Well, we must know that there are two ways to change the holder of a loan. This solution is necessary if, for example, we decide to sell the property for which we are still paying the mortgage payments. So, to the question: “Can you change the mortgage holder if you decide to sell the house?”, We will answer yes. In general, this option is provided in the loan agreement, therefore the bank could not oppose it. However, it may happen that the buyer is a person who is considered untrustworthy. This can lead to problems in changing the mortgage holder. Also, some lenders provide for the option of renegotiation or of the subrogation but not of the change of the holder. Otherwise, the two possibilities for doing so are: takeover or replacement, which have advantages and disadvantages.
First solution
The first solution to change the mortgage holder is the assumption, i.e. an agreement between the debtor and a third person unrelated to the contract. The latter, who will likely be the buyer dell’immobile, will take over the debt to the bank. So that, thanks to this replacement, the original holder is freed from the obligation to continue the amortization plan with the bank. This, however, happens in the event of a liberating takeover. Instead, in the cumulative one, both remain obliged: the buyer of the property as principal and the seller as subsidiary. Therefore, the latter will be called to pay in the event of the insolvency of the former. The advantage is that those who decide to take on a mortgage save on all the expenses related to the opening of the loan. Think of those of: expertise, investigation, notary, etc.

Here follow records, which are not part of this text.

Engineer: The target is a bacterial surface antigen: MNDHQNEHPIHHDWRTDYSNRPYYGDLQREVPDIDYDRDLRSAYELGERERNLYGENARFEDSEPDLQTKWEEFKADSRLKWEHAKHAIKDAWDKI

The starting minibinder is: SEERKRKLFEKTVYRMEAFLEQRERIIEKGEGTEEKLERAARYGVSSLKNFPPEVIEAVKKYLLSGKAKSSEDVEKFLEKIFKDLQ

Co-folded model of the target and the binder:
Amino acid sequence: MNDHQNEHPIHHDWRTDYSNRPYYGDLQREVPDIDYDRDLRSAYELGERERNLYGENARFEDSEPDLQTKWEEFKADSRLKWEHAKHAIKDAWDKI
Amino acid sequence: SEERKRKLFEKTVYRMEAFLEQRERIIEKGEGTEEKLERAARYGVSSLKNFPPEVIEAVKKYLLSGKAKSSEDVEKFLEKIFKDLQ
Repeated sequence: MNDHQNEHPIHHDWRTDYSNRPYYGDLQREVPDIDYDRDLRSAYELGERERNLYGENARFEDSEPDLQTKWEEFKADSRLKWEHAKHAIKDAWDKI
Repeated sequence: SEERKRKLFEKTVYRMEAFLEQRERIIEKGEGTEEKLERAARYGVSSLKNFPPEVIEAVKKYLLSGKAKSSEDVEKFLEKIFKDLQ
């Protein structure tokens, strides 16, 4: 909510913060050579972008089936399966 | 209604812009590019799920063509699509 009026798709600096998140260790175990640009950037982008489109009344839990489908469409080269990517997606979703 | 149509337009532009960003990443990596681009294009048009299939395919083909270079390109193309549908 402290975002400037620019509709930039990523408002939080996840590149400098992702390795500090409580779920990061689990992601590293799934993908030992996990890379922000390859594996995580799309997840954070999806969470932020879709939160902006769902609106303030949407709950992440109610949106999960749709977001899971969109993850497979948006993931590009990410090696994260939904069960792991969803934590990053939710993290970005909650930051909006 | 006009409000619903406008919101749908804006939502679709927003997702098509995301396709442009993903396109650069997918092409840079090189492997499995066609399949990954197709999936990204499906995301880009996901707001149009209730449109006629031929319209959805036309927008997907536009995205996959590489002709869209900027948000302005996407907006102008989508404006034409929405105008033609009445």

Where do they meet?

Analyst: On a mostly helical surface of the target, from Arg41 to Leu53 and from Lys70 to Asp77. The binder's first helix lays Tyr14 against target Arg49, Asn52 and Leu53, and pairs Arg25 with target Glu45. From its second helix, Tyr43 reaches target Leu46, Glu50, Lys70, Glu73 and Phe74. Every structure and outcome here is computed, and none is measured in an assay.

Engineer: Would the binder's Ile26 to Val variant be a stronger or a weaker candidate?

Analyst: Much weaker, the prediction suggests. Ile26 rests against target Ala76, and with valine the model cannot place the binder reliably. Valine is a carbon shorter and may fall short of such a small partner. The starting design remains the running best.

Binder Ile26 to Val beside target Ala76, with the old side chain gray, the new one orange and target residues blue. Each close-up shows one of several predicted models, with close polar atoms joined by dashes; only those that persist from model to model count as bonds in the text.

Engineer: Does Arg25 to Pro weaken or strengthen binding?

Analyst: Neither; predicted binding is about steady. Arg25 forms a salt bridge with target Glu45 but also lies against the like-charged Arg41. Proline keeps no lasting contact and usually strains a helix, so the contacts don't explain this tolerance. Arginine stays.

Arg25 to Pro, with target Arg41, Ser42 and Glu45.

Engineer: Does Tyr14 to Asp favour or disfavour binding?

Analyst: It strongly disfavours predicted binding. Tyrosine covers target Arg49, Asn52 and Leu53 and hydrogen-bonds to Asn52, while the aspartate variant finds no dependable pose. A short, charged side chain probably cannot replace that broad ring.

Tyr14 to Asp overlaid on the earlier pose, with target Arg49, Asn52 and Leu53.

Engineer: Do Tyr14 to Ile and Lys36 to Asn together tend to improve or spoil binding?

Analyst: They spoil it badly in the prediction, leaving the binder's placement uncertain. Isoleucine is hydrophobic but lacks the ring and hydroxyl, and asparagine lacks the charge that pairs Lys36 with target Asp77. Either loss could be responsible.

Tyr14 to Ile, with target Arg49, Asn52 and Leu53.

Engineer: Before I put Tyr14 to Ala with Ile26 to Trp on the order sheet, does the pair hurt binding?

Can you change the mortgage holder if you decide to sell the house?
The second hypothesis in which it is possible to change the mortgage holder is that of replace financing. It is therefore a question of signing a new contract with the bank for the payment of the residual debt. In this case, however, not only the contract but also the mortgage will be canceled and replaced by a new one. Furthermore, any guarantors will be replaced. In short, in this case, we are faced with a real reconstitution of the mortgage relationship. All this, with a zeroing of the previous one, except for the residual amount to be paid. The disadvantage, however, is that, unlike the takeover, there will be all the preliminary costs of the loan to be paid again.